▶ **Supplied records**:
◇ ◇ ◇

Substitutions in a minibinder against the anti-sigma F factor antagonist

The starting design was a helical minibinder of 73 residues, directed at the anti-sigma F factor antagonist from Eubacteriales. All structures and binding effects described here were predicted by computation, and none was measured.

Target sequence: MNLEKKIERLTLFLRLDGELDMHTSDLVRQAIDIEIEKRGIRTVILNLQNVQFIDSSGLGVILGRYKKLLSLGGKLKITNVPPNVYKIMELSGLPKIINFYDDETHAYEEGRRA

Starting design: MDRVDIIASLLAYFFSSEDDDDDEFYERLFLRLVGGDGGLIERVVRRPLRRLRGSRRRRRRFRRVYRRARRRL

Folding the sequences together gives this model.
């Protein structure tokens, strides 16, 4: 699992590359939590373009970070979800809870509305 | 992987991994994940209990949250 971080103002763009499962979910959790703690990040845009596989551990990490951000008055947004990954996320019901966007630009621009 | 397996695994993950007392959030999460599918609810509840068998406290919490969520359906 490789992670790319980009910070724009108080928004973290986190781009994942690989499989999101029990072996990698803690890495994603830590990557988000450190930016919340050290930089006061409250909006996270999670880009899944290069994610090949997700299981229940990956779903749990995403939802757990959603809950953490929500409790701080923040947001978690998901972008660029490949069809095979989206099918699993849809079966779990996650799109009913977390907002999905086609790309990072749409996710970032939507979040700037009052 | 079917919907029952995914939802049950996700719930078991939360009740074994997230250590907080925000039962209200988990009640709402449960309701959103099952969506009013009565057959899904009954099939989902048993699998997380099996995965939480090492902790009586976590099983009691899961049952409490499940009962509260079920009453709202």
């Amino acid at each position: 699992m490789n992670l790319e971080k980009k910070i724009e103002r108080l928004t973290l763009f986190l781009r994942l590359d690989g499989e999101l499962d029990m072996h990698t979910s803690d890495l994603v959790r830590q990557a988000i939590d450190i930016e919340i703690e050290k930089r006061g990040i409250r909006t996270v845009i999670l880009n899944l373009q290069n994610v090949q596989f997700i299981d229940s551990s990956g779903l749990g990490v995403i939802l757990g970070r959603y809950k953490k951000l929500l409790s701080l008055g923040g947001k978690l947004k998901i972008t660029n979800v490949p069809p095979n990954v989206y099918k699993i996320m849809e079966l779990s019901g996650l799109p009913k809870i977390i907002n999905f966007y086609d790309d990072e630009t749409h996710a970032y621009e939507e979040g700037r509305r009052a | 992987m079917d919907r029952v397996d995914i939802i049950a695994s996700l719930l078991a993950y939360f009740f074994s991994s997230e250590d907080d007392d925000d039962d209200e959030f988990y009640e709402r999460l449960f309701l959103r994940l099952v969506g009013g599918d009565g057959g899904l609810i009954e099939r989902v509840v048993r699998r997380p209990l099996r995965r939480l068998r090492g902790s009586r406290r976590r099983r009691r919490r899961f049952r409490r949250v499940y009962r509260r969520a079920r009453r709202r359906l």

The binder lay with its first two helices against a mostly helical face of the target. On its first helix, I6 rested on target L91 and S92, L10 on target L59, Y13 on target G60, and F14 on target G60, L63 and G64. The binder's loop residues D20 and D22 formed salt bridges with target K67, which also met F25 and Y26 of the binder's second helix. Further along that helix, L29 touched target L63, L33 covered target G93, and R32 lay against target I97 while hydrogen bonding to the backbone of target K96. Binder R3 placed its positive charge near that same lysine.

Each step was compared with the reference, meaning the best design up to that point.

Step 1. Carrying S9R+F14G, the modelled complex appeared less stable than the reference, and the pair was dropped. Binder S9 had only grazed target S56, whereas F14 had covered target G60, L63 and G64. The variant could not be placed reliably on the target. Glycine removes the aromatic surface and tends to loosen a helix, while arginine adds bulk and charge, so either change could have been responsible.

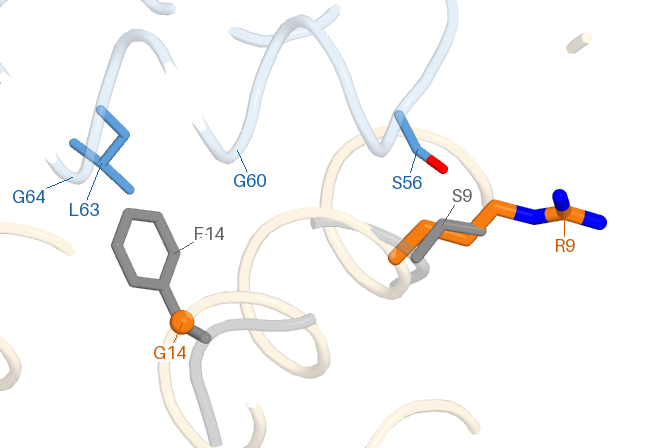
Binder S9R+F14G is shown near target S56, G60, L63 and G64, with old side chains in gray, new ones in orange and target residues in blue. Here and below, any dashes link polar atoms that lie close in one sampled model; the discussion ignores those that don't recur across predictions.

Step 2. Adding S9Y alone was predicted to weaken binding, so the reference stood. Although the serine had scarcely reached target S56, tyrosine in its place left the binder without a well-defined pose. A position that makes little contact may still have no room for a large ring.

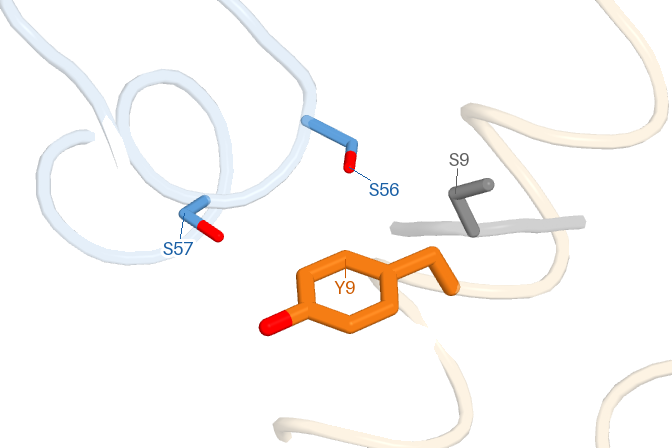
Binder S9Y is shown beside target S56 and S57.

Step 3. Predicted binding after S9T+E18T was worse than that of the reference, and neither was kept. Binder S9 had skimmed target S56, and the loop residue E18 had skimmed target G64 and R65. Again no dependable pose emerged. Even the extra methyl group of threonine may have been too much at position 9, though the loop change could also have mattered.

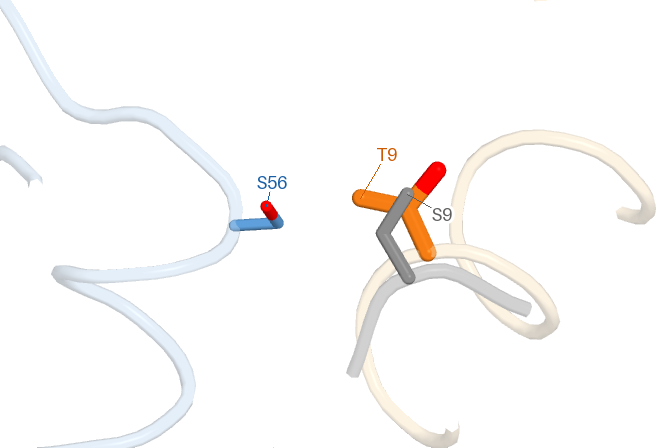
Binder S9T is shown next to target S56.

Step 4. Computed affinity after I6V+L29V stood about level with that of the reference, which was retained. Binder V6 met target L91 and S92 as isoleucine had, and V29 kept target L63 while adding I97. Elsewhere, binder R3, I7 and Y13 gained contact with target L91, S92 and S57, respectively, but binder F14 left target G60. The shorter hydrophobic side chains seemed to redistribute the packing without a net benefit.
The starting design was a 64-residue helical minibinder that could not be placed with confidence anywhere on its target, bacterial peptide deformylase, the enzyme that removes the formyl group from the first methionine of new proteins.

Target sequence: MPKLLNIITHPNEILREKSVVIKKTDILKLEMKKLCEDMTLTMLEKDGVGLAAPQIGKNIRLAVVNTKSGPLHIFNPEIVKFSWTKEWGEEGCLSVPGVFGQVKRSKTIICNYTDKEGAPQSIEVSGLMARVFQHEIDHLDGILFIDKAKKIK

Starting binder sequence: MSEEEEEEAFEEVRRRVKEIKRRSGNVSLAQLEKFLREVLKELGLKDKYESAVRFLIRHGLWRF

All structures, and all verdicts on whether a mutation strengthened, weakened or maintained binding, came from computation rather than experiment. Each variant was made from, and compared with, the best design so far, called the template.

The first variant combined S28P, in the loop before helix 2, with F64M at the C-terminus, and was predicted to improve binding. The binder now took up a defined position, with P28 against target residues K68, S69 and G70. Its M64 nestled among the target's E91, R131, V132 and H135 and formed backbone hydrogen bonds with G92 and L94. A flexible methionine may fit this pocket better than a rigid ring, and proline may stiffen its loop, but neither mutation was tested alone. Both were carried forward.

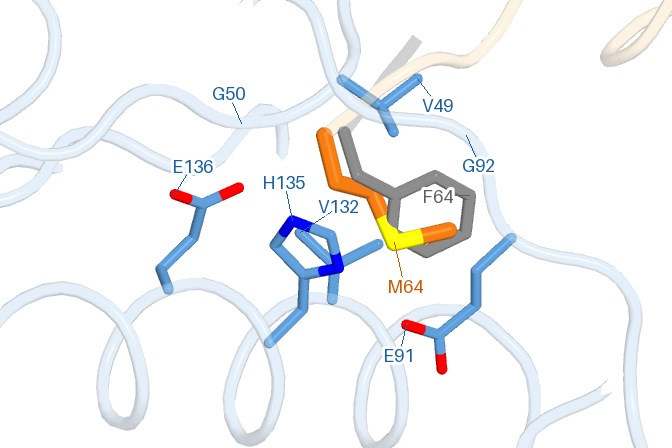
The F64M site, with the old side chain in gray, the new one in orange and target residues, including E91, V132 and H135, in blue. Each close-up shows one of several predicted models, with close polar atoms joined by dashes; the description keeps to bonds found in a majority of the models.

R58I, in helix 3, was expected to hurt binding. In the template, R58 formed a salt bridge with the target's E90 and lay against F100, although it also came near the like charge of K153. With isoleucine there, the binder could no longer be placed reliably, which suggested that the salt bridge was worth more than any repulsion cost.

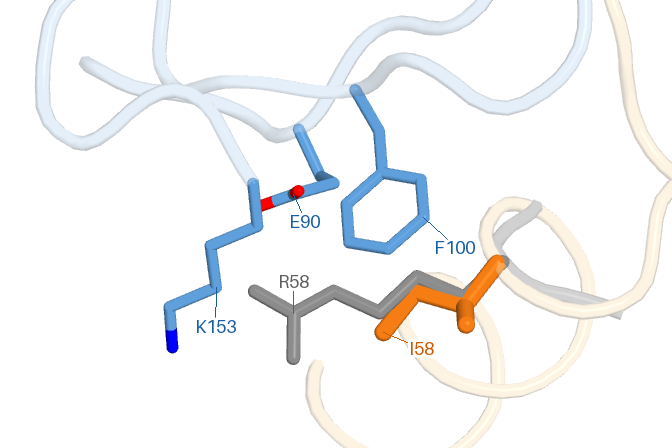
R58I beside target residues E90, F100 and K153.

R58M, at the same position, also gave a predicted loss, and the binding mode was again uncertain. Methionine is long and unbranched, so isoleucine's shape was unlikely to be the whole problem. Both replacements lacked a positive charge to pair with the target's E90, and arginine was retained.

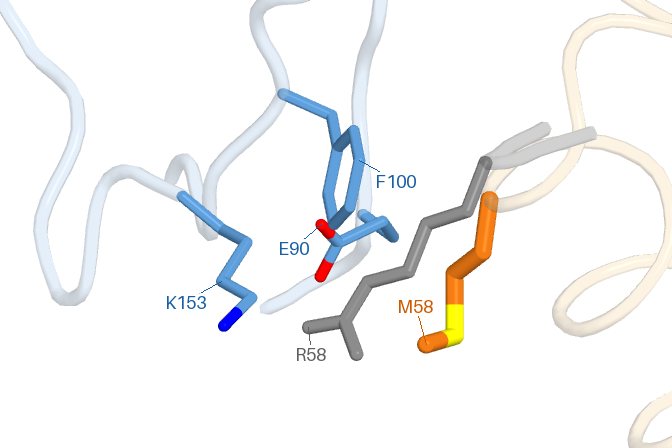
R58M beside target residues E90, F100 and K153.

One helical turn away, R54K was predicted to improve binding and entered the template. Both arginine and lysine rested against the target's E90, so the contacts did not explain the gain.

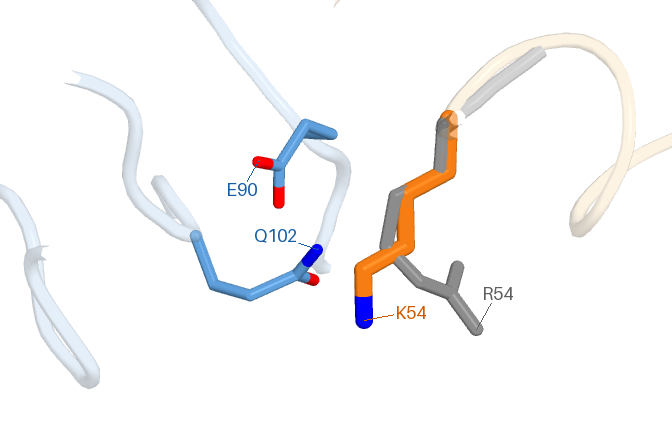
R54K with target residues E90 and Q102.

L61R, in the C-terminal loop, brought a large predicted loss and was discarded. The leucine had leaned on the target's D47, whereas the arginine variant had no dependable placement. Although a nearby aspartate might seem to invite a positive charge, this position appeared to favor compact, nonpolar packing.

◇ ◇ ◇

▶ **Task objective**:
Return exactly, and only, the lines from the start of the listing through the line with "Folding the sequences".

▶ **Output for this exercise**:
Substitutions in a minibinder against the anti-sigma F factor antagonist

The starting design was a helical minibinder of 73 residues, directed at the anti-sigma F factor antagonist from Eubacteriales. All structures and binding effects described here were predicted by computation, and none was measured.

Target sequence: MNLEKKIERLTLFLRLDGELDMHTSDLVRQAIDIEIEKRGIRTVILNLQNVQFIDSSGLGVILGRYKKLLSLGGKLKITNVPPNVYKIMELSGLPKIINFYDDETHAYEEGRRA

Starting design: MDRVDIIASLLAYFFSSEDDDDDEFYERLFLRLVGGDGGLIERVVRRPLRRLRGSRRRRRRFRRVYRRARRRL

Folding the sequences together gives this model.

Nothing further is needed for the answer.